Stored entries:
++++++++

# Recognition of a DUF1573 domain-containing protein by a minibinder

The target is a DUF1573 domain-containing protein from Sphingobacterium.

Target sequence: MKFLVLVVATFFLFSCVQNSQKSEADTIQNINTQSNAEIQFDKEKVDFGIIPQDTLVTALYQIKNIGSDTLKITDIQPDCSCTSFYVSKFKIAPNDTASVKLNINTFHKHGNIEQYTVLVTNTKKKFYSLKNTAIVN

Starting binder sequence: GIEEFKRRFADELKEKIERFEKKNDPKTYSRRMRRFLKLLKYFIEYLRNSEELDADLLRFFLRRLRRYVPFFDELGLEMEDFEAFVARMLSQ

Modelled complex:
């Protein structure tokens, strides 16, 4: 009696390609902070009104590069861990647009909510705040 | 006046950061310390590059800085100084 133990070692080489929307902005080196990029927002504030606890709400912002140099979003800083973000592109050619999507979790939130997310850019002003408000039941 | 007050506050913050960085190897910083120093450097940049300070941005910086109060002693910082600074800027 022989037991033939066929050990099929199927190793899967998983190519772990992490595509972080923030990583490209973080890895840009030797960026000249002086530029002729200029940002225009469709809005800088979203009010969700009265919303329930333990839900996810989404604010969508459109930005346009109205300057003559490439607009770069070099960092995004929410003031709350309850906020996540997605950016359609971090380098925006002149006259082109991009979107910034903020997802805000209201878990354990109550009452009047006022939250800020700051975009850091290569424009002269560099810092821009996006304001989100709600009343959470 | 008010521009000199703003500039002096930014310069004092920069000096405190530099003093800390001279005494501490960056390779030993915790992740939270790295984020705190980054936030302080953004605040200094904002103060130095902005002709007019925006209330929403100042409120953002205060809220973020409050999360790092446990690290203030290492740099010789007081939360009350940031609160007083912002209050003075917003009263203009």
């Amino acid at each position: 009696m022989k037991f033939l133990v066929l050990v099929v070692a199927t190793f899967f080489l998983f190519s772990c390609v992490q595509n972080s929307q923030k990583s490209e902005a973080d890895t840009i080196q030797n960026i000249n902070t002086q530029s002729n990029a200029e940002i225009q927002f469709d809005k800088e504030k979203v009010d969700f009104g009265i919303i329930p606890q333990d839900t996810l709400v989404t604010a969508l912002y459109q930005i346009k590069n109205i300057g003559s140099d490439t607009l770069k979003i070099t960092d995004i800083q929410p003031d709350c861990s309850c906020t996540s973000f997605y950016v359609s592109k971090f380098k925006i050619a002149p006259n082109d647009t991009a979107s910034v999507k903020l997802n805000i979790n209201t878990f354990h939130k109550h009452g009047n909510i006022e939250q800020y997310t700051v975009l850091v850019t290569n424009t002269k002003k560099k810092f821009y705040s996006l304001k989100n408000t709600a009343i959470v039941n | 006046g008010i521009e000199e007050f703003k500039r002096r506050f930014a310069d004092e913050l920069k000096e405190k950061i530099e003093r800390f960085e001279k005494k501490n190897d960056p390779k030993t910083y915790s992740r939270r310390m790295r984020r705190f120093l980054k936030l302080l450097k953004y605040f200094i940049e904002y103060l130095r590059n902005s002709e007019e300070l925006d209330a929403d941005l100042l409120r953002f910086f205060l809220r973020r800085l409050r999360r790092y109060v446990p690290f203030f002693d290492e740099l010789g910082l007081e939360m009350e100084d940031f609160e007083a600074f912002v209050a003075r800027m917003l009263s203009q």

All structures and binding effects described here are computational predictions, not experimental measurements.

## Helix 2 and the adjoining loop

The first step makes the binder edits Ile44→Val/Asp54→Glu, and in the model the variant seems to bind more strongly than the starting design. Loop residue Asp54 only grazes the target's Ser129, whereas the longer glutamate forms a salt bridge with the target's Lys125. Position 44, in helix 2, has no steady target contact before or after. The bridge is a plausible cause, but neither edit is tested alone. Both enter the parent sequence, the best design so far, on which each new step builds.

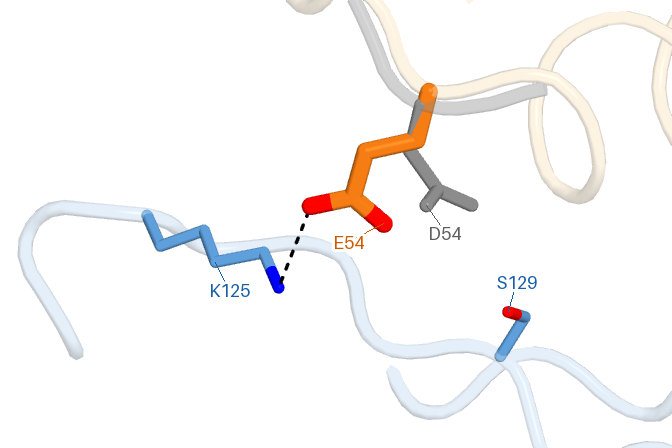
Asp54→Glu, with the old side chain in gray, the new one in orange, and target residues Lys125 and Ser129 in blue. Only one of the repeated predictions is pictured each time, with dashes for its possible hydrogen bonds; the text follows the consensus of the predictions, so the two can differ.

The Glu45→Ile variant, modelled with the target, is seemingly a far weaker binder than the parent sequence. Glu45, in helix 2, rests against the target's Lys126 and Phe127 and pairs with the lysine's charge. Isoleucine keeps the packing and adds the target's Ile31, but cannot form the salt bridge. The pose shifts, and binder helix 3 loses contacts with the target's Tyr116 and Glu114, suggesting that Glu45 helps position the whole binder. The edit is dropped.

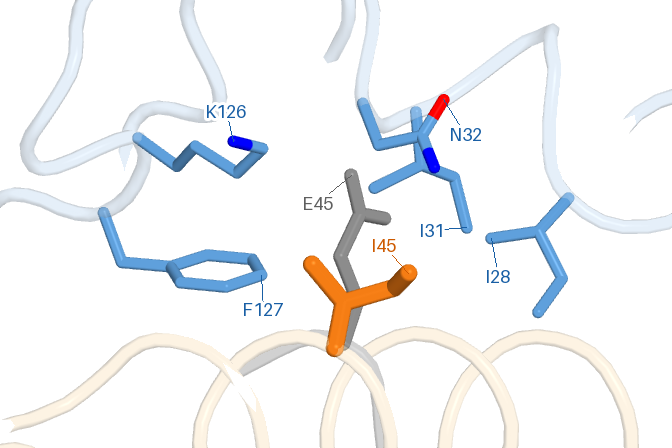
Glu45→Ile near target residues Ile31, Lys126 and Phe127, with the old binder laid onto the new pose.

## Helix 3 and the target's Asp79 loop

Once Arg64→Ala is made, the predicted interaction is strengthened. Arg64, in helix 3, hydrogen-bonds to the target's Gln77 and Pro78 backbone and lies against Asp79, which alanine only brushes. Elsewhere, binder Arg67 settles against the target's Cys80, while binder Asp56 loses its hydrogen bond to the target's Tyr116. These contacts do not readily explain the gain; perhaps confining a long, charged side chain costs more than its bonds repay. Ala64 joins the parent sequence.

++++++++

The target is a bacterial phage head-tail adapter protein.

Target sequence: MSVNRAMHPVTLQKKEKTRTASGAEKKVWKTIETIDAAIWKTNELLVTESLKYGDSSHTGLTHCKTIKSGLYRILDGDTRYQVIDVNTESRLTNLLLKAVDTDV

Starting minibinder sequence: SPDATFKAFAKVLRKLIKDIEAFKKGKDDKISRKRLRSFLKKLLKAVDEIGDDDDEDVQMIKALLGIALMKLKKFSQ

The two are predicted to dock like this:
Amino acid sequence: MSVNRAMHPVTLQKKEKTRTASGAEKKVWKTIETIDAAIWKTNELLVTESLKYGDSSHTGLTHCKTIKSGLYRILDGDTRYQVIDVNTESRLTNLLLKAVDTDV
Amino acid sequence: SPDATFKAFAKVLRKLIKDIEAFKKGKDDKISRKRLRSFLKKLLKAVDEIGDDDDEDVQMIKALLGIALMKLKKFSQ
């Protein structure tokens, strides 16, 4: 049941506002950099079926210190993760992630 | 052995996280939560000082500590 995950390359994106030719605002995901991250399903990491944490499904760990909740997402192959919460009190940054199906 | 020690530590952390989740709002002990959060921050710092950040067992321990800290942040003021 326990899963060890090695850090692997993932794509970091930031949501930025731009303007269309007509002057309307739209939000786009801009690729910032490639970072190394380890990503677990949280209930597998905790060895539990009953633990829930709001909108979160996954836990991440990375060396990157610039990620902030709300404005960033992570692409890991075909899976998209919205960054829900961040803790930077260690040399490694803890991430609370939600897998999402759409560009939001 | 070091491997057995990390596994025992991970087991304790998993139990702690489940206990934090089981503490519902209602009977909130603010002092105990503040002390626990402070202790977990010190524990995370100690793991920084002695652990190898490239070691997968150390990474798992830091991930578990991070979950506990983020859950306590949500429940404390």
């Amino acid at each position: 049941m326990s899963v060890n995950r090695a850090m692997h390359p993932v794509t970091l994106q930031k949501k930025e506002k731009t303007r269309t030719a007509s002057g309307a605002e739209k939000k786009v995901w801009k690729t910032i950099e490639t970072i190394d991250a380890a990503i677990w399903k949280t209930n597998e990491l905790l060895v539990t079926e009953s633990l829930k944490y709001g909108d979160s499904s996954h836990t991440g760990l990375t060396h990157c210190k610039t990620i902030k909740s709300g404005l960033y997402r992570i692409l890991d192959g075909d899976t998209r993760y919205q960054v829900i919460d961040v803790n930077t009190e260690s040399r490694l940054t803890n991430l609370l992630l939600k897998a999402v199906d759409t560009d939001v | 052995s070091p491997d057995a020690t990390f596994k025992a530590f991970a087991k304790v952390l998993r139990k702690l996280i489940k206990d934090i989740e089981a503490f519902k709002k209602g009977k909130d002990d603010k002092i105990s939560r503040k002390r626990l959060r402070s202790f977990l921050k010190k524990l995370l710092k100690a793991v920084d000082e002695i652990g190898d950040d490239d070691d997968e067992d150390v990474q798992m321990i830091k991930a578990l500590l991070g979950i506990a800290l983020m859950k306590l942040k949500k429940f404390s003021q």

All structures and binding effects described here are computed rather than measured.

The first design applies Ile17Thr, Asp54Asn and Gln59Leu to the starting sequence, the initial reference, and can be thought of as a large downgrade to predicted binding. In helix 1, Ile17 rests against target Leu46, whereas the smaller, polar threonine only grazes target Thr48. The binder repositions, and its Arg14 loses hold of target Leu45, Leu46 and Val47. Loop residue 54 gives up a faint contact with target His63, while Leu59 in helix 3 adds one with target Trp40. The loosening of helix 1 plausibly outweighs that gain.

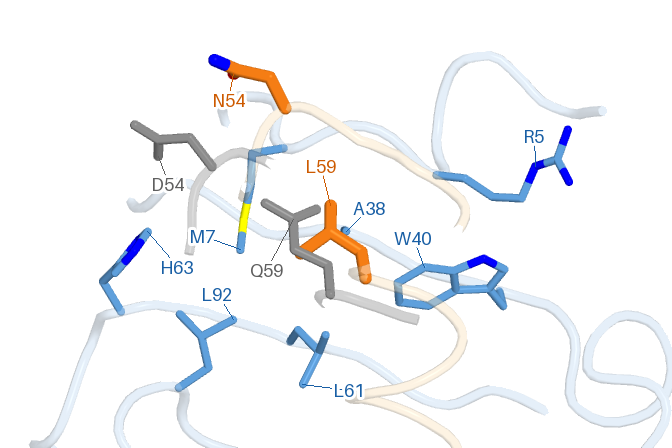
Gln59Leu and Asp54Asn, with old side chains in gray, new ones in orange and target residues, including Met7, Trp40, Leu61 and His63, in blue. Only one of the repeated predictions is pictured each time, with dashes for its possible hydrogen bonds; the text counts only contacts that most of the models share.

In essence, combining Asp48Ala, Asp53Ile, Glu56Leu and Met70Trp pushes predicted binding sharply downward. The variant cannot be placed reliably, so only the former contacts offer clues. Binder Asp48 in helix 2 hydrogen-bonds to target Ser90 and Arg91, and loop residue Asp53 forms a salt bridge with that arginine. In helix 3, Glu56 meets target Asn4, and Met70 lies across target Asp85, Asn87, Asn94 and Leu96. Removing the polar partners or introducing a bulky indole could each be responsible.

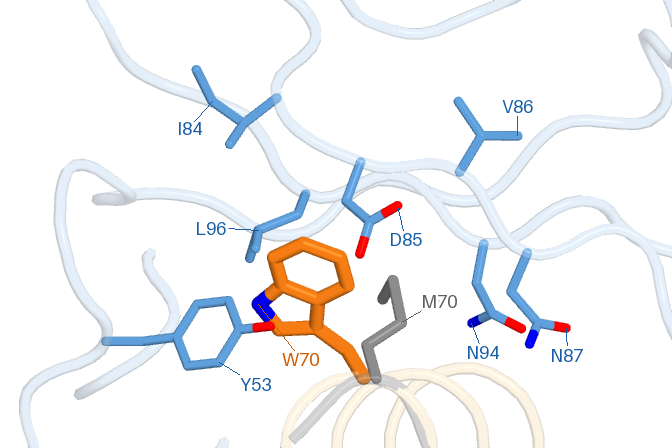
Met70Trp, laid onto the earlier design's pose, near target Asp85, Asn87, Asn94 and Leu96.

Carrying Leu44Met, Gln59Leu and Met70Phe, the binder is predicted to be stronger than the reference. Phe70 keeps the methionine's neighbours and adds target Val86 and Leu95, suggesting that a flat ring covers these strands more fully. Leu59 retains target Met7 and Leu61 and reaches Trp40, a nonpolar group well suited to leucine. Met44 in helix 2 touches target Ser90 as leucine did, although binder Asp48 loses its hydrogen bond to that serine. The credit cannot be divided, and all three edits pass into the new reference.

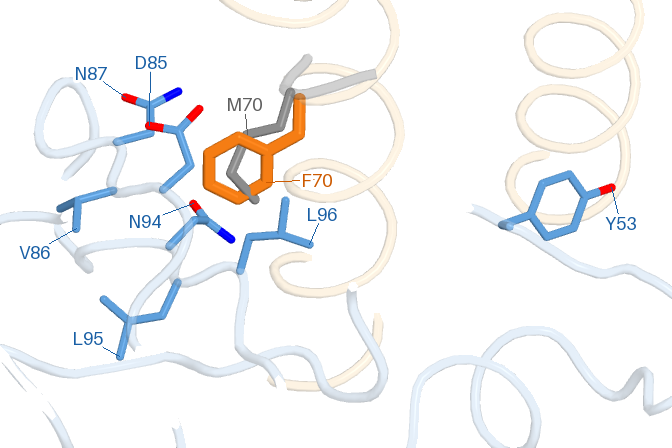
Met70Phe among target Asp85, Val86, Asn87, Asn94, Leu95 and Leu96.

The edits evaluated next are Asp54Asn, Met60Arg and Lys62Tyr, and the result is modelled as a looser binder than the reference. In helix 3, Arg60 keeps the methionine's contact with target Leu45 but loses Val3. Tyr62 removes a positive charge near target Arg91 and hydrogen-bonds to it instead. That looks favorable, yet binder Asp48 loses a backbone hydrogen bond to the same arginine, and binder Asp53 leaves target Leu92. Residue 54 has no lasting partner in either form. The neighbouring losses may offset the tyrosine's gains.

++++++++

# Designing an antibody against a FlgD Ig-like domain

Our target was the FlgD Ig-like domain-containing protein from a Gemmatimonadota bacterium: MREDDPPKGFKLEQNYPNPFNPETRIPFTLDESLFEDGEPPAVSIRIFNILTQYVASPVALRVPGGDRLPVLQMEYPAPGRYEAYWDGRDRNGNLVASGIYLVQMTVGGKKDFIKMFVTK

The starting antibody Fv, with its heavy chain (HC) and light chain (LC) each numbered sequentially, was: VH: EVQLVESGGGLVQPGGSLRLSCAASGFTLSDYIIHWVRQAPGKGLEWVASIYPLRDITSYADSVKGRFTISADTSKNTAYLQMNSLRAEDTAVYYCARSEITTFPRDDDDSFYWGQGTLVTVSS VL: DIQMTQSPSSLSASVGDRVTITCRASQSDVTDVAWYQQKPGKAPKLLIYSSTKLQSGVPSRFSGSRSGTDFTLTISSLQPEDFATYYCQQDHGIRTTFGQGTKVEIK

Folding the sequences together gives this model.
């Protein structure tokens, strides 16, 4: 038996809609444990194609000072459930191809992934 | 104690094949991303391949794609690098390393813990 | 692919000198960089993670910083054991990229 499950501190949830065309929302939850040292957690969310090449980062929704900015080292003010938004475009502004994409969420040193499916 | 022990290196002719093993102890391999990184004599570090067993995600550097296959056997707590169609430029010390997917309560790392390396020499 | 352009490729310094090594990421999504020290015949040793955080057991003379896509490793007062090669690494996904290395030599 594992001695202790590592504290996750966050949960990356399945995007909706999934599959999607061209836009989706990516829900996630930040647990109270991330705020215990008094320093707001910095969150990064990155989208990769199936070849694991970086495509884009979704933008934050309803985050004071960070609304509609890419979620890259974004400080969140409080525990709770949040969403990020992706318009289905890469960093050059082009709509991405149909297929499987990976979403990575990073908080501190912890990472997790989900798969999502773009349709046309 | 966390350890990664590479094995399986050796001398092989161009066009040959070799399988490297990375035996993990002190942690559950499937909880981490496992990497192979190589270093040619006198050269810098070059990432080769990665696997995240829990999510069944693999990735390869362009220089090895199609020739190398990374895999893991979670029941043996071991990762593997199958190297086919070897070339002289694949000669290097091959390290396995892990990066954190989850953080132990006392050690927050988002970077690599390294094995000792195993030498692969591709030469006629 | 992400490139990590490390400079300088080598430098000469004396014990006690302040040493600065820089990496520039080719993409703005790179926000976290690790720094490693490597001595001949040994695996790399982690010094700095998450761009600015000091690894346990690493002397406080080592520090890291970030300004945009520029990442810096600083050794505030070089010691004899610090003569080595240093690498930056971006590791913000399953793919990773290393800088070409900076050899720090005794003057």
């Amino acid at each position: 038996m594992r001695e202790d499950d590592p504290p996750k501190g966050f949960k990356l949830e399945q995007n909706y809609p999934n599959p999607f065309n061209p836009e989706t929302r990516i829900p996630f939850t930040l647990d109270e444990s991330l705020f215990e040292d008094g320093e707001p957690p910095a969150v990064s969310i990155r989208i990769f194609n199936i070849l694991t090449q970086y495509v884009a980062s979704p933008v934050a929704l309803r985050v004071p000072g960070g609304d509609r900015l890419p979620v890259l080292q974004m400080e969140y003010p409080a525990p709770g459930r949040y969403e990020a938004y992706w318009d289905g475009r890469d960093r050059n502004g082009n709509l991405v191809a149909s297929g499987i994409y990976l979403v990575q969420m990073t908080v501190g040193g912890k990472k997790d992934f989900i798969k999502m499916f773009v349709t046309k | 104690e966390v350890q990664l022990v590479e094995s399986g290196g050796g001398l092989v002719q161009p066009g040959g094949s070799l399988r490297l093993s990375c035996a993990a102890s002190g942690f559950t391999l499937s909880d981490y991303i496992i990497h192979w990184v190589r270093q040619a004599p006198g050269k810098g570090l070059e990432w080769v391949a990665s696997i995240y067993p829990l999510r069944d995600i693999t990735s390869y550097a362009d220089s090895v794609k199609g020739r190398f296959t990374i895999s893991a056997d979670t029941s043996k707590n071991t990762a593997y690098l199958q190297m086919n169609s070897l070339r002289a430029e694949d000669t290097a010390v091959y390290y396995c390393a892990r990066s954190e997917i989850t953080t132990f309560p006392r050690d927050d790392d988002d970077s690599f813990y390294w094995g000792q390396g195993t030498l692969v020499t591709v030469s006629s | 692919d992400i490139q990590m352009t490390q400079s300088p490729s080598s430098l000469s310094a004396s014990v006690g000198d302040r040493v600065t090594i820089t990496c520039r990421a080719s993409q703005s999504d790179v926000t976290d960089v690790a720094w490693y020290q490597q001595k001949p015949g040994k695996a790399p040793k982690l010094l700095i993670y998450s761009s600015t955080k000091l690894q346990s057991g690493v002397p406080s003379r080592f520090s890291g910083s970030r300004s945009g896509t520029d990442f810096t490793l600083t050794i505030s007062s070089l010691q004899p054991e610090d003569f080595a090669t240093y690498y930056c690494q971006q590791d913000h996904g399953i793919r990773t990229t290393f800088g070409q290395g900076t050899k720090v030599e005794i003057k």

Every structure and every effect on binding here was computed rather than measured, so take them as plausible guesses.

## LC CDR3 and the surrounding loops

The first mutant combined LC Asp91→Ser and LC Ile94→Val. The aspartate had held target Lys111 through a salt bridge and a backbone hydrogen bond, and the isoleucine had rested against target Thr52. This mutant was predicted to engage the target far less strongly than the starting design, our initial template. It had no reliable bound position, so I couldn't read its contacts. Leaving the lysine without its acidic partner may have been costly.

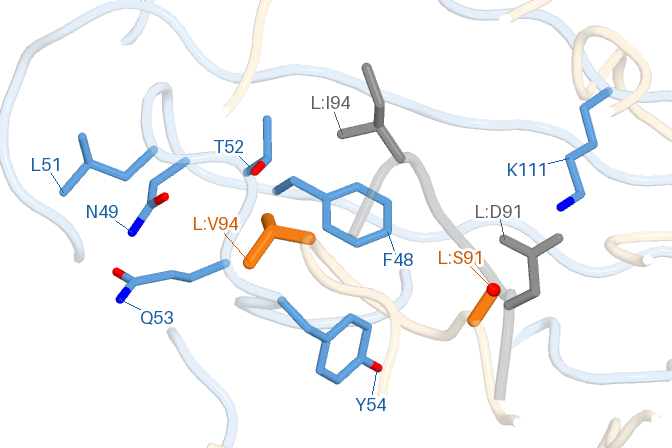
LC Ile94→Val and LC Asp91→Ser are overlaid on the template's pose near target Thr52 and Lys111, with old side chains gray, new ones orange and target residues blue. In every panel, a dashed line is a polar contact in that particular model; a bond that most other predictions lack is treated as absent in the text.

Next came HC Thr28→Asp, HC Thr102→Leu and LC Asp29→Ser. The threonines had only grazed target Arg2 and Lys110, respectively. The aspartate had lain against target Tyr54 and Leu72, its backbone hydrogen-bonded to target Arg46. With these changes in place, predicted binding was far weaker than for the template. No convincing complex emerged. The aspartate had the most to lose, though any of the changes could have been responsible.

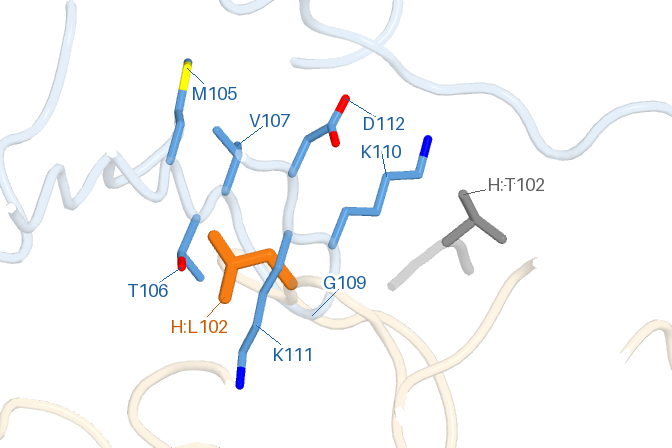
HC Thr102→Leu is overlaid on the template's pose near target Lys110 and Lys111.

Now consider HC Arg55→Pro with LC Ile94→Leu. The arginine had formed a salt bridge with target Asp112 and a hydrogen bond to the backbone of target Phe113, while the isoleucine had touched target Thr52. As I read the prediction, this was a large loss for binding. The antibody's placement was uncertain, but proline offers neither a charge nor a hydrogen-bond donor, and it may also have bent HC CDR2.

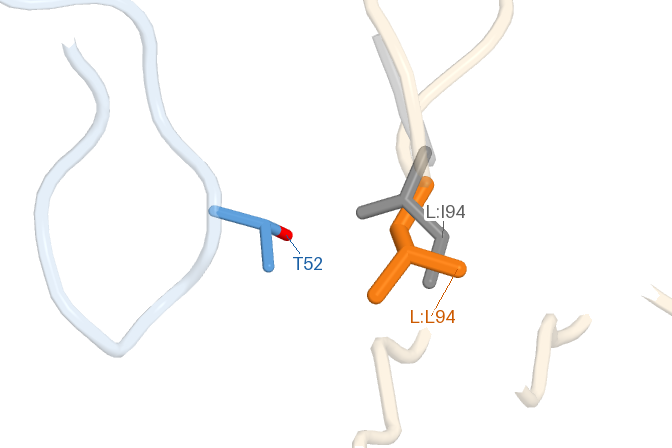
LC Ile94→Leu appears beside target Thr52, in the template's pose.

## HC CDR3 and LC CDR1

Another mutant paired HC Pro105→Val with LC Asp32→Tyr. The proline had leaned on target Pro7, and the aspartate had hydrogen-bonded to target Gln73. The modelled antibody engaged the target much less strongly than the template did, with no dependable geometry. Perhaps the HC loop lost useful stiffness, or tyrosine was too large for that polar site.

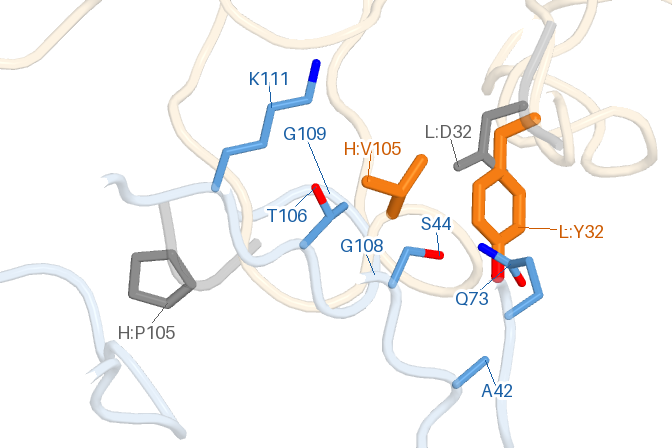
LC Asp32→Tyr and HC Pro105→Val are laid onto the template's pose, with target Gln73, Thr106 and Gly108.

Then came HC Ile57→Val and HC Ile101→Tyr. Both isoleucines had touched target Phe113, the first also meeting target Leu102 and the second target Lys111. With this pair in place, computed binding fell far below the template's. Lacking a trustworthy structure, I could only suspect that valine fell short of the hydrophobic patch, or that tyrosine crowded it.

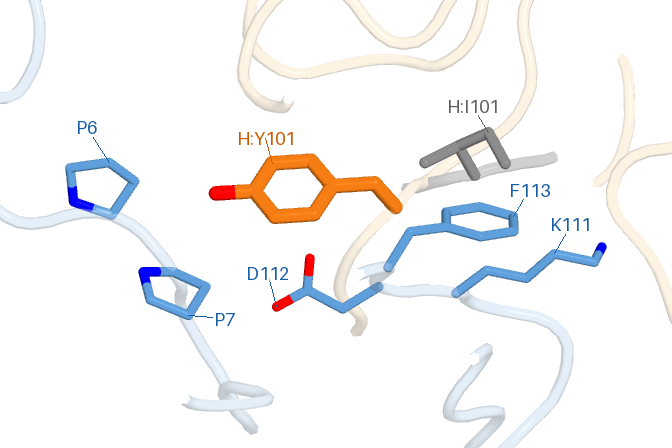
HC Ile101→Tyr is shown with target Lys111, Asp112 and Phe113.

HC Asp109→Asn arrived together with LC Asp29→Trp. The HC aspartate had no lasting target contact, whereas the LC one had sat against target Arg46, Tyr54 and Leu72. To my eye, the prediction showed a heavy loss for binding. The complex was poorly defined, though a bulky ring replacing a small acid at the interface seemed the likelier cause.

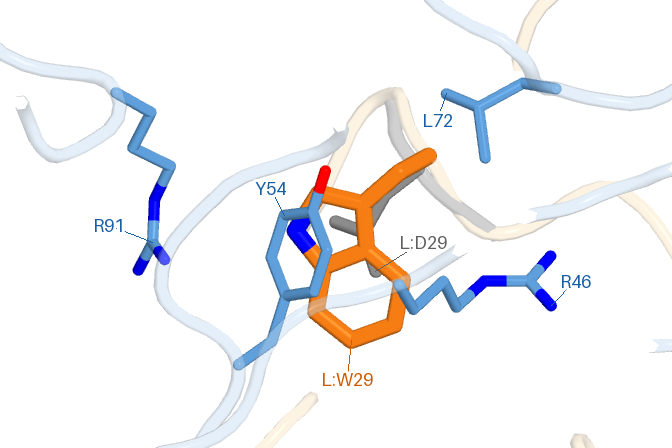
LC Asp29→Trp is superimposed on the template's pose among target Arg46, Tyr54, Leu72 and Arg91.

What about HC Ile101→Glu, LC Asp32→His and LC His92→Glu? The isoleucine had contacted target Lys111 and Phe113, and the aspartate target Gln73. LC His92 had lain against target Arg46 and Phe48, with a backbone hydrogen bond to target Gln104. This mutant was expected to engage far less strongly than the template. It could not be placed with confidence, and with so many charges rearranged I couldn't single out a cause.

++++++++

What you will do ::
Could you say how many lines in the data above contain "domain"? Reply with the number alone.

Solution to the problem ::
4